Companies have grabbed up many of the most desirable, large locations, Brickman said. Firms in need of spaces that are 50,000 square feet or larger will have to build.

“Industrial users are having a hard time finding what they need, and there is strong competition for the best buildings in the market ,” said Gary Goodman, managing director of brokerage services for Farmington Hills-based Friedman Integrated Real Estate Solutions.

     With the glut of industrial space gone, clients are seeking out Friedman and other brokers, who use creativity and experience to find the best available locations.

“They should look to real estate professionals as advisors,” Goodman said.

One issue facing brokers and their clients is that yesterday’s buildings don’t always meet today’s needs. Following the lead of Google and Apple, even today’s industrial users are looking for more modern, collaborative facilities to meet their needs.

“Young people today will not go to work in 25-year-old buildings with low ceilings and no glass,” said Ryan Dembs, president of Amson Dembs Development in Novi. “They want a cafeteria. They want a fitness room.”

Traditional industrial spaces – a small office with a large shop area – aren’t always functional, either, Dembs said. Newer spaces are typically half office and half laboratory space.

“The automobile industry isn’t as much about brakes and motors,” Dembs said. “It’s about technology.”

“The automotive market is focusing resources on self-driving vehicles, touch-screen interfaces and other ‘infotainment’ systems”, Goodman said. “It’s Silicon Valley stuff, here in metro-Detroit”.

Dembs is meeting the need by putting up flexible shells of at least 50,000 square feet.  Flexible and modern construction methods allow him to tailor spaces to clients’ very different needs.

Because growing demand and shrinking inventory has pushed rates upward, new construction is at least as affordable as buying existing space, Dembs said.

“Before, you couldn’t afford to put up new buildings,” Goodman said. “Now, we’re starting to see new build-to-suit, and even spec buildings in the market”.

A construction cool down in developing nations such as China – which previously gobbled up available materials such as copper and steel – has kept costs from exploding, Brickman said.

Traditional industrial space available for $4.50 a square foot four years ago now goes for $5.75 to $6.00 a square foot, he said.

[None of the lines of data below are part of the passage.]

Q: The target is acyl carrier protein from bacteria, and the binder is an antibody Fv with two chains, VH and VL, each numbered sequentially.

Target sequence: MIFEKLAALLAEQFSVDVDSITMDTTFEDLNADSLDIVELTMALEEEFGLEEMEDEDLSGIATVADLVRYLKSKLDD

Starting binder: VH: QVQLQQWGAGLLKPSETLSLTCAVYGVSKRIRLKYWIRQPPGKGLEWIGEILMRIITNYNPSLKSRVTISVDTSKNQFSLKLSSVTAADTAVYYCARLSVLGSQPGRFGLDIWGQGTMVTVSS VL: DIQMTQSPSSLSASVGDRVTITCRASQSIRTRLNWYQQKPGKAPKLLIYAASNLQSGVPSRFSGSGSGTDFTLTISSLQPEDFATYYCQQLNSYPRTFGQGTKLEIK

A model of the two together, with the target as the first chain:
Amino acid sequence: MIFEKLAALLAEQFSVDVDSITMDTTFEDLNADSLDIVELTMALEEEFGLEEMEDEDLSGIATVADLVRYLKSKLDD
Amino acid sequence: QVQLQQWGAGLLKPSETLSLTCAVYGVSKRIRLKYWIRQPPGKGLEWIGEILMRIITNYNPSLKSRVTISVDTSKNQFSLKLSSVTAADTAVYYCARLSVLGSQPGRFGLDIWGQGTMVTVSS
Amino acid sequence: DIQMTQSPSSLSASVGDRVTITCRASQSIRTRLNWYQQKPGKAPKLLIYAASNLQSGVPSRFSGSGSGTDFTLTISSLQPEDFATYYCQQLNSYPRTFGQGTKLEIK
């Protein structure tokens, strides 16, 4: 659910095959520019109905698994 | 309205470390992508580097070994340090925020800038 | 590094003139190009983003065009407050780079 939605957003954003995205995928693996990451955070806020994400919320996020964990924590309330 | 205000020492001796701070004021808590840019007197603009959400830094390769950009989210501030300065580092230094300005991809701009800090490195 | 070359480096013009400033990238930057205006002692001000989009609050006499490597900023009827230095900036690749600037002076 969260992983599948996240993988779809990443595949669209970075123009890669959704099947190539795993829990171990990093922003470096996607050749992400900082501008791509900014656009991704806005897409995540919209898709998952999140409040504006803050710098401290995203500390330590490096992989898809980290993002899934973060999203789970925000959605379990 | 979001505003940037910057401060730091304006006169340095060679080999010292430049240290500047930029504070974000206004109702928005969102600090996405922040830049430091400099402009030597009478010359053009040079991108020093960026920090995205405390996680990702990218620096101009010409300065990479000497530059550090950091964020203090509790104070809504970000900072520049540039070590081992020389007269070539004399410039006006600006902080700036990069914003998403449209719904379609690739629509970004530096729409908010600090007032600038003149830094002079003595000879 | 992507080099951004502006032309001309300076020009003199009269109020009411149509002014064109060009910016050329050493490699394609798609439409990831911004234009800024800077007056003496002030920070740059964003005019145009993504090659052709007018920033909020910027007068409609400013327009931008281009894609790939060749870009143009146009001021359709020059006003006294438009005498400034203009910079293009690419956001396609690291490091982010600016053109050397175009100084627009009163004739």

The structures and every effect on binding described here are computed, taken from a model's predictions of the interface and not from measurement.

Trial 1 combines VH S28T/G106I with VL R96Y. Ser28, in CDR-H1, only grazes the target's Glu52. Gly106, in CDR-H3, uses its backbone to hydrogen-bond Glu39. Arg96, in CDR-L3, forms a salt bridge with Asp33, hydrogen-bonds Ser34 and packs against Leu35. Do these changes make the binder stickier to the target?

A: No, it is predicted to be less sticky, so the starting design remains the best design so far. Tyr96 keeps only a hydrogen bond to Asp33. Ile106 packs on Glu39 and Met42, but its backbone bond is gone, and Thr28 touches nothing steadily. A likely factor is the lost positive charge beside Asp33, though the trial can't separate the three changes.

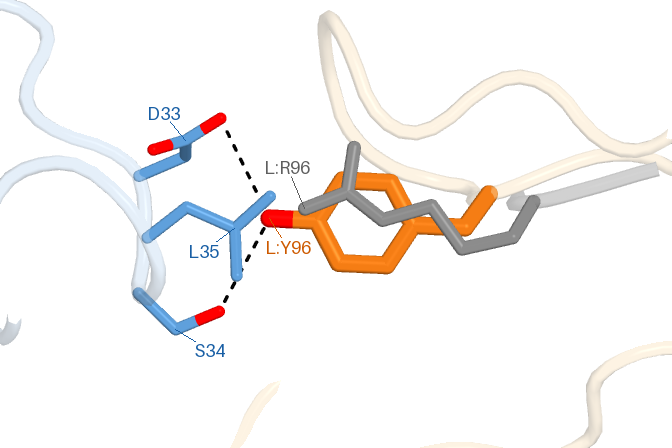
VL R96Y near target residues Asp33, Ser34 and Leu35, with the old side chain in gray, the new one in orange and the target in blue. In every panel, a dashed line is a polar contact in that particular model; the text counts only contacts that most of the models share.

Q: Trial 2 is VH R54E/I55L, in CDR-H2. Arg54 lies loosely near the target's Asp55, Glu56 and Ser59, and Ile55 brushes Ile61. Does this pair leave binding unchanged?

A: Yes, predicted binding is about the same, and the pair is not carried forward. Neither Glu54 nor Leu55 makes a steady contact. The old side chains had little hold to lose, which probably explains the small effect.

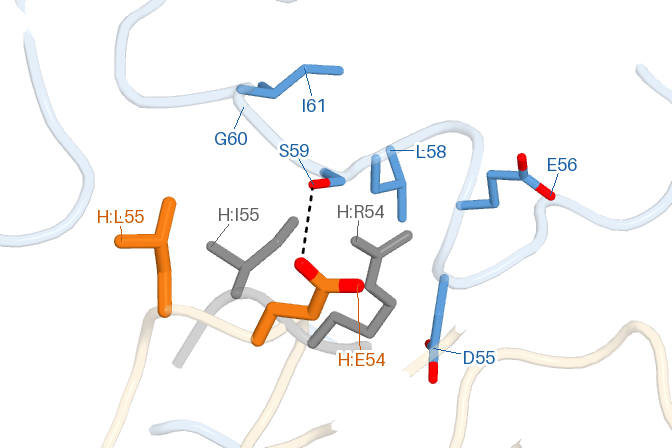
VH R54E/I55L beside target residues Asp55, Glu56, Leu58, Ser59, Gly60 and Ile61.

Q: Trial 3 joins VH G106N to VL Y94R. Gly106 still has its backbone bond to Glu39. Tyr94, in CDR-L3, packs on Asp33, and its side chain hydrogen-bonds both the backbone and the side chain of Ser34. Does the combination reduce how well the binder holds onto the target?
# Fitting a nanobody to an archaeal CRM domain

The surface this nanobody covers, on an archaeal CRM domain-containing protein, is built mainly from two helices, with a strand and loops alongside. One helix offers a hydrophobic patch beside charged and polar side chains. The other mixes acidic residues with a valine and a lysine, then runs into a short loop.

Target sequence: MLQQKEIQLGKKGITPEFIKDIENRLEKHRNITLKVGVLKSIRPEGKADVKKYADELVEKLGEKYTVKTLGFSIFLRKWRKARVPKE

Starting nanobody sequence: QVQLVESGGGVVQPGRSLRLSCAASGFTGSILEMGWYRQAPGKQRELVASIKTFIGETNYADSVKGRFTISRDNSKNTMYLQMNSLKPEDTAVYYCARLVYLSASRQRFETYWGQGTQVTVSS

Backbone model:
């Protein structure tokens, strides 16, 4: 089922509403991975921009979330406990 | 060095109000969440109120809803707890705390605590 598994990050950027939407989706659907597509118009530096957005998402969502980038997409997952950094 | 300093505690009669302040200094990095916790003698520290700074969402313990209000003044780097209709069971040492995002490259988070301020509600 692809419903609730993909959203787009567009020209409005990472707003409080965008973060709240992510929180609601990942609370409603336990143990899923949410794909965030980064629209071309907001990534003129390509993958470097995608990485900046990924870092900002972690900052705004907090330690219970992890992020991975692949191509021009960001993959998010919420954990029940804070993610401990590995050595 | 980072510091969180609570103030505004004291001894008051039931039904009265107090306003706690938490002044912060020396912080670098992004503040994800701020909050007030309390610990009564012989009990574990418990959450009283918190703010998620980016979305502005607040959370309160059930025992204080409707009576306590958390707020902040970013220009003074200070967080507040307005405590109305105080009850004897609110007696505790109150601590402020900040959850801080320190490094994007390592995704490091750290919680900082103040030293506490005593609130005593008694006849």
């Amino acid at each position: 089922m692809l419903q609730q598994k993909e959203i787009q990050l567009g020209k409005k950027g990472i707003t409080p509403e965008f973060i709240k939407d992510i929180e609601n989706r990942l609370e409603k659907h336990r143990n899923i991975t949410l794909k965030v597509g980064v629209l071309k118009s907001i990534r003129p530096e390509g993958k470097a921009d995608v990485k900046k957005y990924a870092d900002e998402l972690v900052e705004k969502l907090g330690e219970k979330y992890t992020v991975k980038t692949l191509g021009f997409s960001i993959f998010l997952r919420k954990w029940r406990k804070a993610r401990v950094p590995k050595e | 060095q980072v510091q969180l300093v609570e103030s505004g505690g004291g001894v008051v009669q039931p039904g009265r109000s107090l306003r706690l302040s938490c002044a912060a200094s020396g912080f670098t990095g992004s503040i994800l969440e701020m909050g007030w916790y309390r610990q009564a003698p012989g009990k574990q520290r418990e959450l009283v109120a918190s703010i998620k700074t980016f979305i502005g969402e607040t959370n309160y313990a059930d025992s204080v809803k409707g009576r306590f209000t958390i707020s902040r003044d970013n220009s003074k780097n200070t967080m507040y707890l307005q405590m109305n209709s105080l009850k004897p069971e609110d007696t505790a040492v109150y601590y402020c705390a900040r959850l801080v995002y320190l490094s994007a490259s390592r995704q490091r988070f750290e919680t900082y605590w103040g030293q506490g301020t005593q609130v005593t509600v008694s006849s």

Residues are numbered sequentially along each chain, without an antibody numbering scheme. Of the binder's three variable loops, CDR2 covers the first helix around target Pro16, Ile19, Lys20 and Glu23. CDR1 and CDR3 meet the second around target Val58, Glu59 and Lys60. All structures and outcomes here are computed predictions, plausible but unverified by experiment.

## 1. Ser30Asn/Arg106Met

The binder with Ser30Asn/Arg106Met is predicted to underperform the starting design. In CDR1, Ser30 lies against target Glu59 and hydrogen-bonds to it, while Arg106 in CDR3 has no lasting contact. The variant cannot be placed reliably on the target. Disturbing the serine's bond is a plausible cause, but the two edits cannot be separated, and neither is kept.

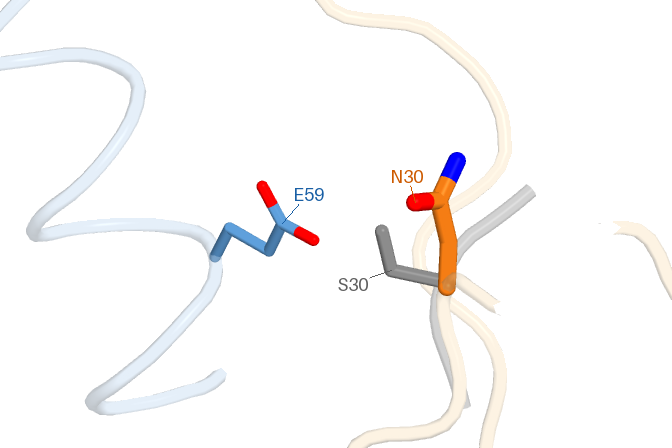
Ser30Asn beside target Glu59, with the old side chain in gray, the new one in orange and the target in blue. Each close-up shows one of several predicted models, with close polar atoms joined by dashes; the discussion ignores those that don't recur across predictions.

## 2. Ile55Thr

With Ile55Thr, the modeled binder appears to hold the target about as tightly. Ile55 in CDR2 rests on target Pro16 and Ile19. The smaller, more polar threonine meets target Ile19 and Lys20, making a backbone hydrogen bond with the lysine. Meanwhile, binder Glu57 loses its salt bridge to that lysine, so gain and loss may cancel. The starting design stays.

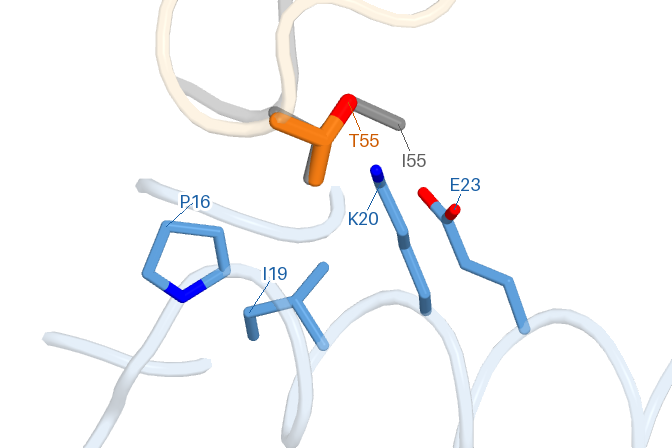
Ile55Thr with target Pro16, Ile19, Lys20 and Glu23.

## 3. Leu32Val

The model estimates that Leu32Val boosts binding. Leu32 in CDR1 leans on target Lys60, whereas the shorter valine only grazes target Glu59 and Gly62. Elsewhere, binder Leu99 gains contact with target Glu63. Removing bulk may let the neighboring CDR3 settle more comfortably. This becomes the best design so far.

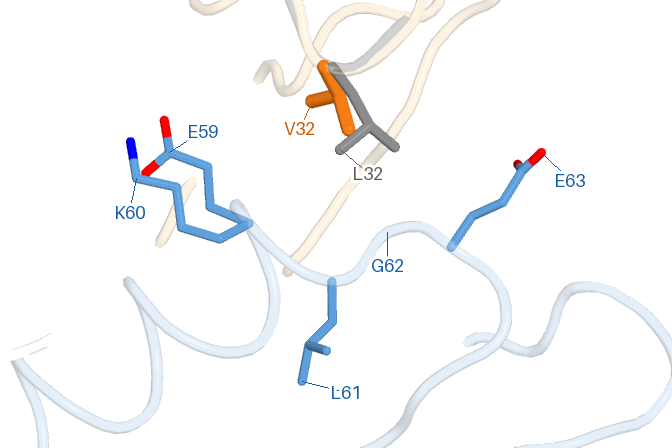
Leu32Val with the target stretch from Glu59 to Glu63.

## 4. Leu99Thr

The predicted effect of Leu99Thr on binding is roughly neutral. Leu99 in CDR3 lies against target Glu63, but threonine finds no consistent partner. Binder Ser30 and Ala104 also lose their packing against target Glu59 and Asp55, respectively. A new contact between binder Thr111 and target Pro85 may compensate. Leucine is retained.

In that time, the rates for R&D/office space have risen from $7.50 to $8.00 a square foot to $10.00 a square foot.

The Novi area, which has more of an international presence, has been Dembs’ hottest market, he said.

Brickman sees U.S. companies along the I-75 corridor leading the market upturn.

The turnaround isn’t likely to bring back development boom times of the early 2000s anytime soon, Brickman cautioned.

“You’re not going to see people going out and specing buidings left and right,” he said. “I think you’re going to see good, steady, stable growth.”